▶ [Exercise details] Every entry must be given again exactly.

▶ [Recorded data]
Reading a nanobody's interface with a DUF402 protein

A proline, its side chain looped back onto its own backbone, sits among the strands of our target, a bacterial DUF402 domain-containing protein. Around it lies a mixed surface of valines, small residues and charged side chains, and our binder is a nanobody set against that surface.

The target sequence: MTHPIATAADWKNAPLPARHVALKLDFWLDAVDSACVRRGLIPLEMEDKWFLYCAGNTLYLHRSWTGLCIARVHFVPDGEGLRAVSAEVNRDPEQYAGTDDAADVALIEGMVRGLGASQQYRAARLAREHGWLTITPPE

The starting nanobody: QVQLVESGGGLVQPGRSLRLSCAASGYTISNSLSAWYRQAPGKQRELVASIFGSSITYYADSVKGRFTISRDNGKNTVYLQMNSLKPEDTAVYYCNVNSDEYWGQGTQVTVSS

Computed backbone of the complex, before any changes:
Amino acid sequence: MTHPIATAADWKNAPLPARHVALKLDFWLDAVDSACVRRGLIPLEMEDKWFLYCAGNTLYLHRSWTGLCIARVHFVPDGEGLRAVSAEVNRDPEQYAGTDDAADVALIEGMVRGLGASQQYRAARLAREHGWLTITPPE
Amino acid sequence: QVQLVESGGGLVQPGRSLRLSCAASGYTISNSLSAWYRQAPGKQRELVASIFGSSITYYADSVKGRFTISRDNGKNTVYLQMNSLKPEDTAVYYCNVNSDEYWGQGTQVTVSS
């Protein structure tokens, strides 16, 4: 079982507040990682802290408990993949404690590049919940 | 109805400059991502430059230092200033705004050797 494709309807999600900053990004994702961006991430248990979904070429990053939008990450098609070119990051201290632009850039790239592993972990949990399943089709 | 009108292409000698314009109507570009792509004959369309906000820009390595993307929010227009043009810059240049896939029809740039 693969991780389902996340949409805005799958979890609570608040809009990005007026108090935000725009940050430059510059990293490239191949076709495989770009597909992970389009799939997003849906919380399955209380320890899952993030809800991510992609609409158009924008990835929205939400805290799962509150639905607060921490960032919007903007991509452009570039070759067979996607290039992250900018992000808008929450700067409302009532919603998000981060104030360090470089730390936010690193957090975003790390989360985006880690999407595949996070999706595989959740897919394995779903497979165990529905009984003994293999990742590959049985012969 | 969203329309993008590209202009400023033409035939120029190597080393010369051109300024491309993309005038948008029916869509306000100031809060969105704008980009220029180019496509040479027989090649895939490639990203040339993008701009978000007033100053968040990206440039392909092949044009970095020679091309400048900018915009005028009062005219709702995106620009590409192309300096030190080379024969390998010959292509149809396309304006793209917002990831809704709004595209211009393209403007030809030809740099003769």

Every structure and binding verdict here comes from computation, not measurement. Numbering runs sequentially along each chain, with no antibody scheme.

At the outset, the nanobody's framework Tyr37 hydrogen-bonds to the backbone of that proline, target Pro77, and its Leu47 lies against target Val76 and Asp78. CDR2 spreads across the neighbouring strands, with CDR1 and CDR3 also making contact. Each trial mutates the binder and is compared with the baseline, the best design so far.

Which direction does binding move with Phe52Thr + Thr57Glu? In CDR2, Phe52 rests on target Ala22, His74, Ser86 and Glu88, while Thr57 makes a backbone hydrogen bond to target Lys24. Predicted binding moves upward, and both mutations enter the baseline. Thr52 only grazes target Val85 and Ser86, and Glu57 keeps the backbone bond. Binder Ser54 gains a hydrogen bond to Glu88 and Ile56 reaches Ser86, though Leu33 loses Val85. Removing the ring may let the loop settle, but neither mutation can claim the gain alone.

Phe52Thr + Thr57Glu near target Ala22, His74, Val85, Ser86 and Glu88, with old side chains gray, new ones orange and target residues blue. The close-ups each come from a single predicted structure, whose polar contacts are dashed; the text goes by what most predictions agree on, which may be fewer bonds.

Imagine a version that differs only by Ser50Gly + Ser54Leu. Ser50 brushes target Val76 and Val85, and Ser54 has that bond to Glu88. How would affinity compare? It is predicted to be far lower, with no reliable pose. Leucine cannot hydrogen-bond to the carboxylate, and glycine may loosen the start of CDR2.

▶ [Completed exercise]
Reading a nanobody's interface with a DUF402 protein

A proline, its side chain looped back onto its own backbone, sits among the strands of our target, a bacterial DUF402 domain-containing protein. Around it lies a mixed surface of valines, small residues and charged side chains, and our binder is a nanobody set against that surface.

The target sequence: MTHPIATAADWKNAPLPARHVALKLDFWLDAVDSACVRRGLIPLEMEDKWFLYCAGNTLYLHRSWTGLCIARVHFVPDGEGLRAVSAEVNRDPEQYAGTDDAADVALIEGMVRGLGASQQYRAARLAREHGWLTITPPE

The starting nanobody: QVQLVESGGGLVQPGRSLRLSCAASGYTISNSLSAWYRQAPGKQRELVASIFGSSITYYADSVKGRFTISRDNGKNTVYLQMNSLKPEDTAVYYCNVNSDEYWGQGTQVTVSS

Computed backbone of the complex, before any changes:
Amino acid sequence: MTHPIATAADWKNAPLPARHVALKLDFWLDAVDSACVRRGLIPLEMEDKWFLYCAGNTLYLHRSWTGLCIARVHFVPDGEGLRAVSAEVNRDPEQYAGTDDAADVALIEGMVRGLGASQQYRAARLAREHGWLTITPPE
Amino acid sequence: QVQLVESGGGLVQPGRSLRLSCAASGYTISNSLSAWYRQAPGKQRELVASIFGSSITYYADSVKGRFTISRDNGKNTVYLQMNSLKPEDTAVYYCNVNSDEYWGQGTQVTVSS
């Protein structure tokens, strides 16, 4: 079982507040990682802290408990993949404690590049919940 | 109805400059991502430059230092200033705004050797 494709309807999600900053990004994702961006991430248990979904070429990053939008990450098609070119990051201290632009850039790239592993972990949990399943089709 | 009108292409000698314009109507570009792509004959369309906000820009390595993307929010227009043009810059240049896939029809740039 693969991780389902996340949409805005799958979890609570608040809009990005007026108090935000725009940050430059510059990293490239191949076709495989770009597909992970389009799939997003849906919380399955209380320890899952993030809800991510992609609409158009924008990835929205939400805290799962509150639905607060921490960032919007903007991509452009570039070759067979996607290039992250900018992000808008929450700067409302009532919603998000981060104030360090470089730390936010690193957090975003790390989360985006880690999407595949996070999706595989959740897919394995779903497979165990529905009984003994293999990742590959049985012969 | 969203329309993008590209202009400023033409035939120029190597080393010369051109300024491309993309005038948008029916869509306000100031809060969105704008980009220029180019496509040479027989090649895939490639990203040339993008701009978000007033100053968040990206440039392909092949044009970095020679091309400048900018915009005028009062005219709702995106620009590409192309300096030190080379024969390998010959292509149809396309304006793209917002990831809704709004595209211009393209403007030809030809740099003769």

Every structure and binding verdict here comes from computation, not measurement. Numbering runs sequentially along each chain, with no antibody scheme.

At the outset, the nanobody's framework Tyr37 hydrogen-bonds to the backbone of that proline, target Pro77, and its Leu47 lies against target Val76 and Asp78. CDR2 spreads across the neighbouring strands, with CDR1 and CDR3 also making contact. Each trial mutates the binder and is compared with the baseline, the best design so far.

Which direction does binding move with Phe52Thr + Thr57Glu? In CDR2, Phe52 rests on target Ala22, His74, Ser86 and Glu88, while Thr57 makes a backbone hydrogen bond to target Lys24. Predicted binding moves upward, and both mutations enter the baseline. Thr52 only grazes target Val85 and Ser86, and Glu57 keeps the backbone bond. Binder Ser54 gains a hydrogen bond to Glu88 and Ile56 reaches Ser86, though Leu33 loses Val85. Removing the ring may let the loop settle, but neither mutation can claim the gain alone.

Phe52Thr + Thr57Glu near target Ala22, His74, Val85, Ser86 and Glu88, with old side chains gray, new ones orange and target residues blue. The close-ups each come from a single predicted structure, whose polar contacts are dashed; the text goes by what most predictions agree on, which may be fewer bonds.

Imagine a version that differs only by Ser50Gly + Ser54Leu. Ser50 brushes target Val76 and Val85, and Ser54 has that bond to Glu88. How would affinity compare? It is predicted to be far lower, with no reliable pose. Leucine cannot hydrogen-bond to the carboxylate, and glycine may loosen the start of CDR2.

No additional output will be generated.